とある地面まで照らす日当たりの良い平和な森に家族思いのオオタカが住んでいました。オオタカには4匹のヒナがいました。来る日も来る日もオオタカは餌を見つけてきてはヒナたちに食べさせていました。決して楽な日々ではありませんでしたがオオタカはヒナたちの成長を嬉しく感じていました。ヒナたちはすくすく育ち巣立ちの日が近づいていました。それはオオタカにとって嬉しくもありますがそれ以上に悲しくもありました。

「せっせこせっせこ」いつものように餌を探しているとカラスに出会いました「こんにちはオオタカさん。今日もヒナたちのために餌探しですか?ご苦労様です」「こんにちはカラスさん。いえいえ、親として当然の役目です。カラスさんは何故ここに?」「それがこの間私にもヒナが生まれたんです」「おめでとうございます!お互い子育て頑張りましょう。では私は餌を探すのでこれで」オオタカは飛び去って行きました。
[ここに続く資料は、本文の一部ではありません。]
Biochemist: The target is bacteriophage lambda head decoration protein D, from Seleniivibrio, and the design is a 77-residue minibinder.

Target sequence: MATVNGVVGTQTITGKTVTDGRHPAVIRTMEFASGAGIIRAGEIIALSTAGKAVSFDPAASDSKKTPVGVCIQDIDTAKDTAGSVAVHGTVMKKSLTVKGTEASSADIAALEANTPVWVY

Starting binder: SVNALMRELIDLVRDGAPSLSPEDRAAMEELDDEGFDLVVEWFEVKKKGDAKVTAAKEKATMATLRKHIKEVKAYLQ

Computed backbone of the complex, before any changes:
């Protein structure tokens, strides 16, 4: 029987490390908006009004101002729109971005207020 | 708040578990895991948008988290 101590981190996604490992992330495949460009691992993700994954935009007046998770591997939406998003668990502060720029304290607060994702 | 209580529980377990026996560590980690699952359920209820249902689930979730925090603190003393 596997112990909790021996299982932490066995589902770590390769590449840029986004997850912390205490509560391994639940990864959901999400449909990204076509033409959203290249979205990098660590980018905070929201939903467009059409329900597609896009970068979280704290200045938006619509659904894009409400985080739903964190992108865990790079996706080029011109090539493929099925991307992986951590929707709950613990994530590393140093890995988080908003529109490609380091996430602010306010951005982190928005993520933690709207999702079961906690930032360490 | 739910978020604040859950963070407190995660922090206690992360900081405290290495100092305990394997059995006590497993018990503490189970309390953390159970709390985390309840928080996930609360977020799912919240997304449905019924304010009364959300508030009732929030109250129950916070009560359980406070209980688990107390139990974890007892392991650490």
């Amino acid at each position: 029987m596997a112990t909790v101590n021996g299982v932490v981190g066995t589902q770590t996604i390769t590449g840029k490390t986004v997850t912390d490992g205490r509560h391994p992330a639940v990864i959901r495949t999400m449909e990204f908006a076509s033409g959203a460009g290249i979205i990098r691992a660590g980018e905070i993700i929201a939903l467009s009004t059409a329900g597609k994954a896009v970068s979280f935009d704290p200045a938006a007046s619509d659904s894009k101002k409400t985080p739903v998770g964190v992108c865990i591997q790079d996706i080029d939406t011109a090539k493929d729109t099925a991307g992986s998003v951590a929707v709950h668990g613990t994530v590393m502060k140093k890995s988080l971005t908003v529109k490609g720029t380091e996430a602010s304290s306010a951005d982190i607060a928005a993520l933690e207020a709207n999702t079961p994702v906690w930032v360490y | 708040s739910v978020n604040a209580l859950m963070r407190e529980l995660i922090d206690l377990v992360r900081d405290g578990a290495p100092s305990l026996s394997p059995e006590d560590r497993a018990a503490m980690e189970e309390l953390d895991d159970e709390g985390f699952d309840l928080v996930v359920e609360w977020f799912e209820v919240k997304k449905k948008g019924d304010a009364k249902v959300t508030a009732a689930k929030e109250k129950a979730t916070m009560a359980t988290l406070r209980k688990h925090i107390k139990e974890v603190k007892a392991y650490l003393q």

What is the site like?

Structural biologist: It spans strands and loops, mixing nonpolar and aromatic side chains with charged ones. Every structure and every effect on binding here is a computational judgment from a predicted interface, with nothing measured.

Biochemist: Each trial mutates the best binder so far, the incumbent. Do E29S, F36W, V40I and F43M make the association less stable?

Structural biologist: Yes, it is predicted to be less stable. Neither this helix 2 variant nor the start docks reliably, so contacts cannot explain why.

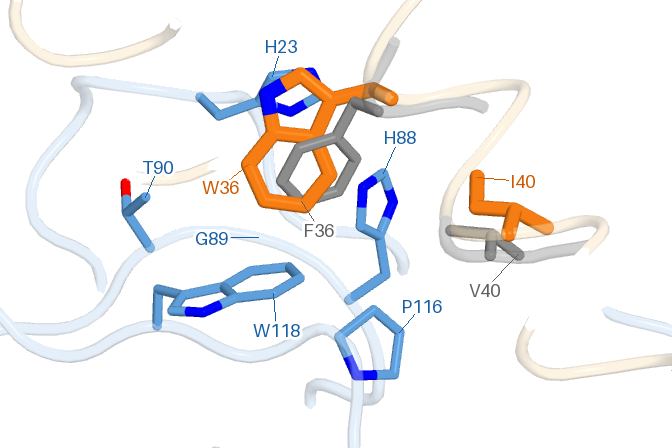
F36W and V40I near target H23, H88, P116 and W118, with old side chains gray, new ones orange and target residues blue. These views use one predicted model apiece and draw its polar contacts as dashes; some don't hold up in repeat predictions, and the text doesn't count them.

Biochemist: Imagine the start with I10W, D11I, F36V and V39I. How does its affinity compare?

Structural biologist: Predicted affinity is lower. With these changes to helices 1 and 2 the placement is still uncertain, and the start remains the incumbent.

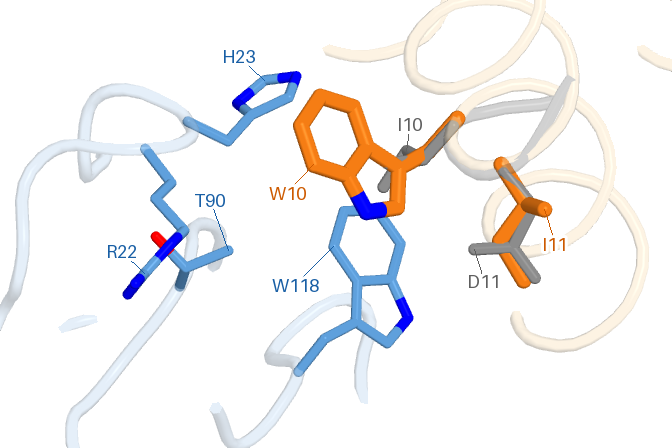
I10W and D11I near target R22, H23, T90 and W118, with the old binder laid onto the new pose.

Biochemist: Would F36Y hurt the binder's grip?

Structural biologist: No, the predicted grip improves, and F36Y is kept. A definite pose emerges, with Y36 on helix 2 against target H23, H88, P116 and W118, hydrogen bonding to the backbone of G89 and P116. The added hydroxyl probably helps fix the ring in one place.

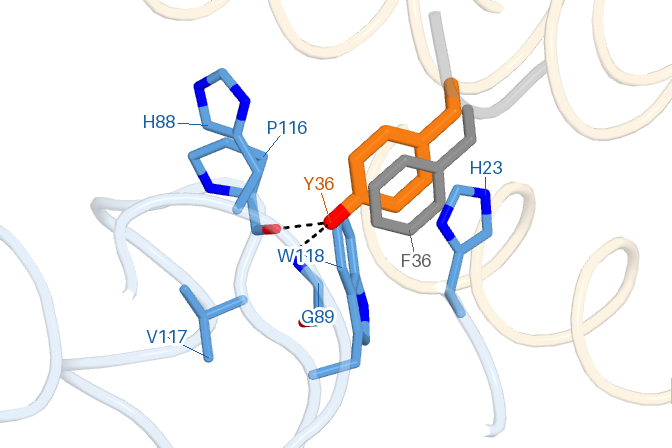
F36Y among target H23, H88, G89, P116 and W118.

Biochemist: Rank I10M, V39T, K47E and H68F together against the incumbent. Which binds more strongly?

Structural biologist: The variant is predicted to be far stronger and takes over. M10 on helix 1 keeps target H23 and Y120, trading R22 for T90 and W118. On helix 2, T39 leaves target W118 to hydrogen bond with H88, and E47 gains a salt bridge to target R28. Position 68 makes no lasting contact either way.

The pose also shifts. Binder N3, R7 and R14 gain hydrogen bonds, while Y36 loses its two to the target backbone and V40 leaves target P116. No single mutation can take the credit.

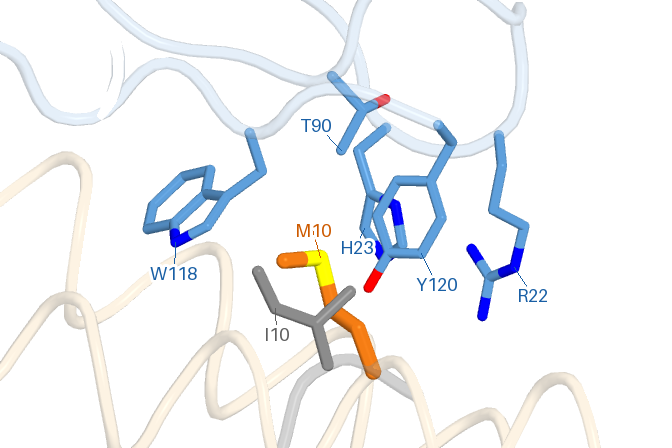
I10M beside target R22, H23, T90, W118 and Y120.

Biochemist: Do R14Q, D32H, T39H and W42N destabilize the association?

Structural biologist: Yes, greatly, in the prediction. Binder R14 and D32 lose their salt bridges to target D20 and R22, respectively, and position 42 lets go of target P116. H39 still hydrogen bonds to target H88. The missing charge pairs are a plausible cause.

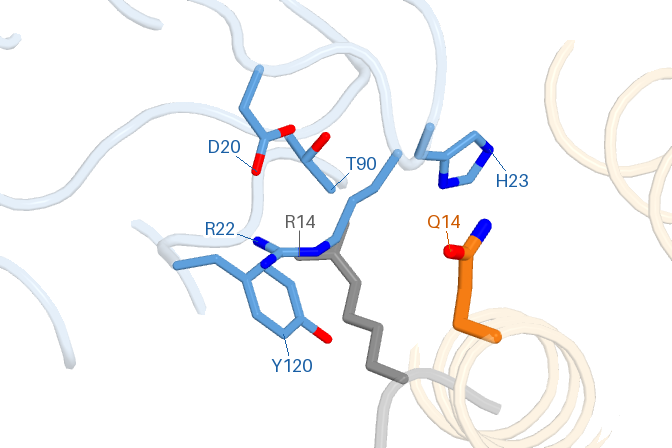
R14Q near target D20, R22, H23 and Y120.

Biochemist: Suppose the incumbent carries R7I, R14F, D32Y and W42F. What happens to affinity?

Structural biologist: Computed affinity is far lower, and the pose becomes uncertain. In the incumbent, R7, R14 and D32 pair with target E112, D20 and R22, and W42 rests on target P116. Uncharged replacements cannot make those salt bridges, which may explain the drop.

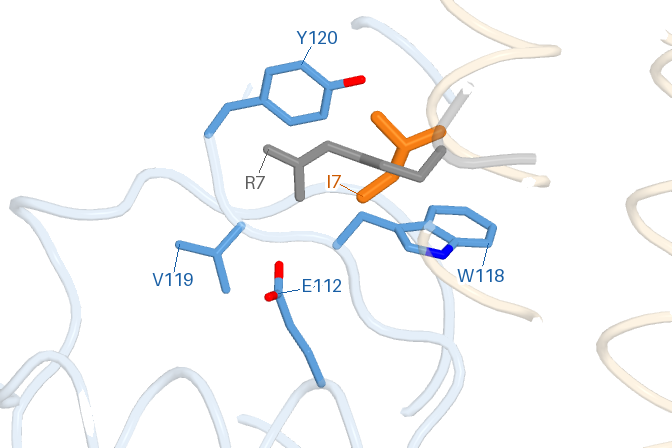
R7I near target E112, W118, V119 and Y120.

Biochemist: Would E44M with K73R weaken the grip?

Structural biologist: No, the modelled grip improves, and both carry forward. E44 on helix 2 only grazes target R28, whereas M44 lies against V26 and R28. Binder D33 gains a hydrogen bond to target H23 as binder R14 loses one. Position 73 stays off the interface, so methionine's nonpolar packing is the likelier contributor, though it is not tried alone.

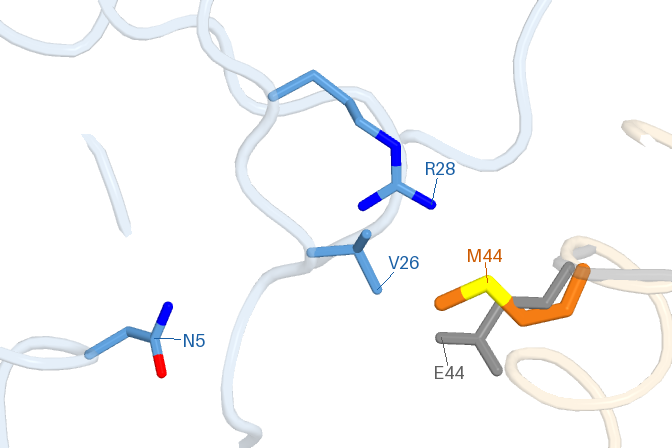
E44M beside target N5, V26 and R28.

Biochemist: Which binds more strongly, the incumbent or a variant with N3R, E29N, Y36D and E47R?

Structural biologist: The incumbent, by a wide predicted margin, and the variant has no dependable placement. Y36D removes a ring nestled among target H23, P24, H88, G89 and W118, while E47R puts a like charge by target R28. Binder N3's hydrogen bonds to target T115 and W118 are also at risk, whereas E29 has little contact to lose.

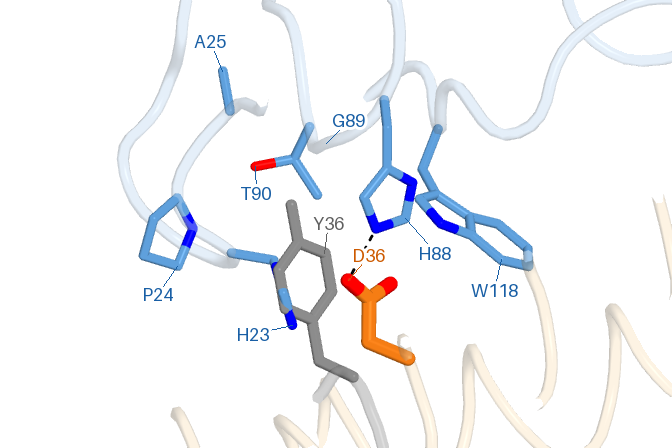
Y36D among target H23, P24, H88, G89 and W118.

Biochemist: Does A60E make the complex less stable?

オオタカさんが餌を探していると「はぁ」とため息をつくカラスさんを見つけました「カラスさんどうかしましたか?」とオオタカさんが声をかけます「なかなか餌が見つからなくて」とカラスさん「地面や木の上にはリスやネズミなんかがたくさんいますよ」とオオタカさんが親切に教えます「早く飛ぶのが苦手な私にもできますかね?」と心配そうに聞くカラスさん「あそこを見てください、木に穴が空いてるのが見えますか?あそこにはリスが住んでいます。おまけにリスの集めた木の実なんかも入っているのでカラスさんはそれをもらうといいと思います」とオオタカさんがいいます「なるほど。そういうのを食べればいいんですね。参考になりました」と笑顔を見せてカラスさんは飛び去って行きました

数日が経ったある日オオタカさんは餌探しの最中、しばらく会っていないカラスさんにも餌探しの調子を聞こうとカラスさんを探しますが見当たりません。オオタカさんは探す場所を変えたのかな?と思いヒナたちのために集めた餌を持って巣に帰ります。しかしそこにはいつものようにピーピーと餌を待つヒナたちの様子はなく白いふわふわの産毛と芯のしっかり通った黒い羽が落ちていました。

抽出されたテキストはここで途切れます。